The compensation recouped under this Policy shall not include Incentive-Based Compensation received by an Executive (i) prior to beginning service as an Executive or (ii) if he or she did not serve as an Executive at any time during the performance period applicable to the Incentive-Based Compensation in question. The Compensation Committee (or a majority of independent directors serving on the Board) may determine not to seek recovery from an Executive in whole or part to the extent it determines in its sole discretion that such recovery would be impracticable because (A) the direct expense paid to a third party to assist in enforcing recovery would exceed the recoverable amount (after having made a reasonable attempt to recover the erroneously awarded Incentive-Based Compensation and providing corresponding documentation of such attempt to Nasdaq), (B) recovery would violate the home country law that was adopted prior to November 28, 2022, as determined by an opinion of counsel licensed in the applicable jurisdiction that is acceptable to and provided to Nasdaq, or (C) recovery would likely cause the Company’s 401(k) plan or any other tax-qualified retirement plan to fail to meet the requirements of Section 401(a)(13) or Section 411(a) of the Internal Revenue Code of 1986, as amended, and the regulations thereunder.

Other Remedies Not Precluded





The exercise by the Compensation Committee of any rights pursuant to this Policy shall be without prejudice to any other rights or remedies that the Company, the Board or the Compensation Committee may have with respect to any Executive subject to this Policy, whether arising under applicable law (including pursuant to Section 304 of the Sarbanes-Oxley Act of 2002), regulation or pursuant to the terms of any other policy of the Company, employment agreement, equity award, cash incentive award or other agreement applicable to an Executive.
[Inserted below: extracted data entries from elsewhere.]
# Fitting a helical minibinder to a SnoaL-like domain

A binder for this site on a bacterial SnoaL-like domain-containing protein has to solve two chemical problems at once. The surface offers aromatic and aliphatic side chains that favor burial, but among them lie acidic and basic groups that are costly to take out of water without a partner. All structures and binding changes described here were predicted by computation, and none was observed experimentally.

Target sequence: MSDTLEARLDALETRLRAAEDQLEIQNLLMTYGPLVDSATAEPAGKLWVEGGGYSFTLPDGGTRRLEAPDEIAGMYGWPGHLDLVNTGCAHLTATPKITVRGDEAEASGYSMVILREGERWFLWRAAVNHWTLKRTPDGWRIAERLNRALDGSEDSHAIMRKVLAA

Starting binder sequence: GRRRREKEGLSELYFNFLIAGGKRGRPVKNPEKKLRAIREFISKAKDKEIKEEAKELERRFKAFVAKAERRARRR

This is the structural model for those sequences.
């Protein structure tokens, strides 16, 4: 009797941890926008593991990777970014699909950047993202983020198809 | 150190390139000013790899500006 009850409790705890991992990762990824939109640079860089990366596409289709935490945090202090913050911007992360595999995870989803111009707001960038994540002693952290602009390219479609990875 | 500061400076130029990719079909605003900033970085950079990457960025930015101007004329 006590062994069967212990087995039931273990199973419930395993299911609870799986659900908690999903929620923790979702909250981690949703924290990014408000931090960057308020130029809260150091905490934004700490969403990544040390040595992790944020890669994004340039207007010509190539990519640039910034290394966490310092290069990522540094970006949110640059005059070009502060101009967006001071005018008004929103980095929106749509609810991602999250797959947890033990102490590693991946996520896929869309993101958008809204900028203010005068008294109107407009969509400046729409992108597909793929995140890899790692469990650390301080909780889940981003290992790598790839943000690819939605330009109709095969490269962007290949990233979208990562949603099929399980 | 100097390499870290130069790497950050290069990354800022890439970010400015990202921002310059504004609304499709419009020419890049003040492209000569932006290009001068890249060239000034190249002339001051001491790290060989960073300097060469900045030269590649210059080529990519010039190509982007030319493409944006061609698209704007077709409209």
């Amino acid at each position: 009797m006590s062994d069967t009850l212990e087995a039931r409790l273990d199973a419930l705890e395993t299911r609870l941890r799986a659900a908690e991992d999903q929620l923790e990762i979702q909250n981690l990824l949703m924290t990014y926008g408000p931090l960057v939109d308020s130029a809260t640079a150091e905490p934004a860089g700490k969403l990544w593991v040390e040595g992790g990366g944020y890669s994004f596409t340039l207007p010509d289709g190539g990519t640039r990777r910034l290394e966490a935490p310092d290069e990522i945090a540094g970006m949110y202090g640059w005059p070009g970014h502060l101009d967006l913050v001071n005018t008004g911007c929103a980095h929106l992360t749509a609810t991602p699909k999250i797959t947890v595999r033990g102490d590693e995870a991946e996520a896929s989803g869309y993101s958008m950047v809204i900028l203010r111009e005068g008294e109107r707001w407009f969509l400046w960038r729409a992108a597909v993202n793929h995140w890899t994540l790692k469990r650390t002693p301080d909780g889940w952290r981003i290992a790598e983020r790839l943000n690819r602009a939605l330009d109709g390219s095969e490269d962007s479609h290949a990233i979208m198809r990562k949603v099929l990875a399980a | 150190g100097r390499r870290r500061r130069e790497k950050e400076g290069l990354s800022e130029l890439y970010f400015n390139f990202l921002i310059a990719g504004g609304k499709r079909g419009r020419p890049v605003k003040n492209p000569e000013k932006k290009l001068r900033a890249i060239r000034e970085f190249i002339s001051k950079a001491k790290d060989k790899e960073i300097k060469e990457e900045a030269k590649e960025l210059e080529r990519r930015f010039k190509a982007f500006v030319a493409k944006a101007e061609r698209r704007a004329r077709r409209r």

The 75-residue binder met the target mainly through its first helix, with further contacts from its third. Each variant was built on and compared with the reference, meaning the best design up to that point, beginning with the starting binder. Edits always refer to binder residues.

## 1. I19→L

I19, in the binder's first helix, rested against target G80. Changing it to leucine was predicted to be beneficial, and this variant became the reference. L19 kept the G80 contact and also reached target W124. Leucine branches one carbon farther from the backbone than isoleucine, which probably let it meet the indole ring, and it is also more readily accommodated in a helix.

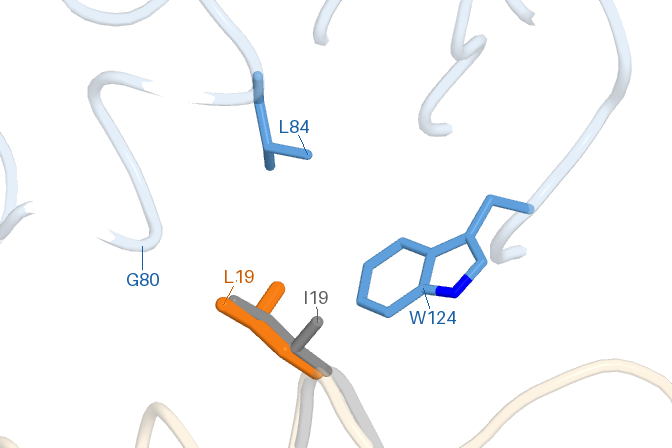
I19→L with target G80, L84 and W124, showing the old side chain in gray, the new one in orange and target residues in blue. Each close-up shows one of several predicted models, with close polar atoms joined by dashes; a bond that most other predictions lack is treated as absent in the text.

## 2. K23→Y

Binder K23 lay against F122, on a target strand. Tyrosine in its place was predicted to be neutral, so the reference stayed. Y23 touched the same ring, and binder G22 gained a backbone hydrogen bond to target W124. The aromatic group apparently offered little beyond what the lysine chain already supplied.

Notwithstanding the foregoing, there shall be no duplication of recovery of the same Incentive-Based Compensation under this Policy and any other such rights or remedies.

Acknowledgment

To the extent required by the Compensation Committee, each Executive shall be required to sign and return to the Company the acknowledgement form attached hereto as Exhibit A pursuant to which such Executive will agree to be bound by the terms of, and comply with, this Policy. For the avoidance of doubt, each Executive shall be fully bound by, and must comply with, the Policy, whether or not such Executive has executed and returned such acknowledgment form to the Company.

Effective Date and Applicability

This Policy has been adopted by the Compensation Committee on October 25, 2023, and shall apply to any Incentive-Based Compensation that is received by an Executive on or after October 2, 2023.

            





EXHIBIT A
DODD-FRANK COMPENSATION CLAWBACK POLICY
ACKNOWLEDGEMENT FORM
Capitalized terms used but not otherwise defined in this Acknowledgement Form (this “Acknowledgement Form”) shall have the meanings ascribed to such terms in the Policy.
By signing this Acknowledgement Form, the undersigned acknowledges, confirms and agrees that the undersigned: (i) has received and reviewed a copy of the Policy; (ii) is and will continue to be subject to the Policy and that the Policy will apply both during and after the undersigned’s employment with the Company; and (iii) will abide by the terms of the Policy, including, without limitation, by reasonably promptly returning any recoverable compensation to the Company as required by the Policy, as determined by the Compensation Committee in its sole discretion.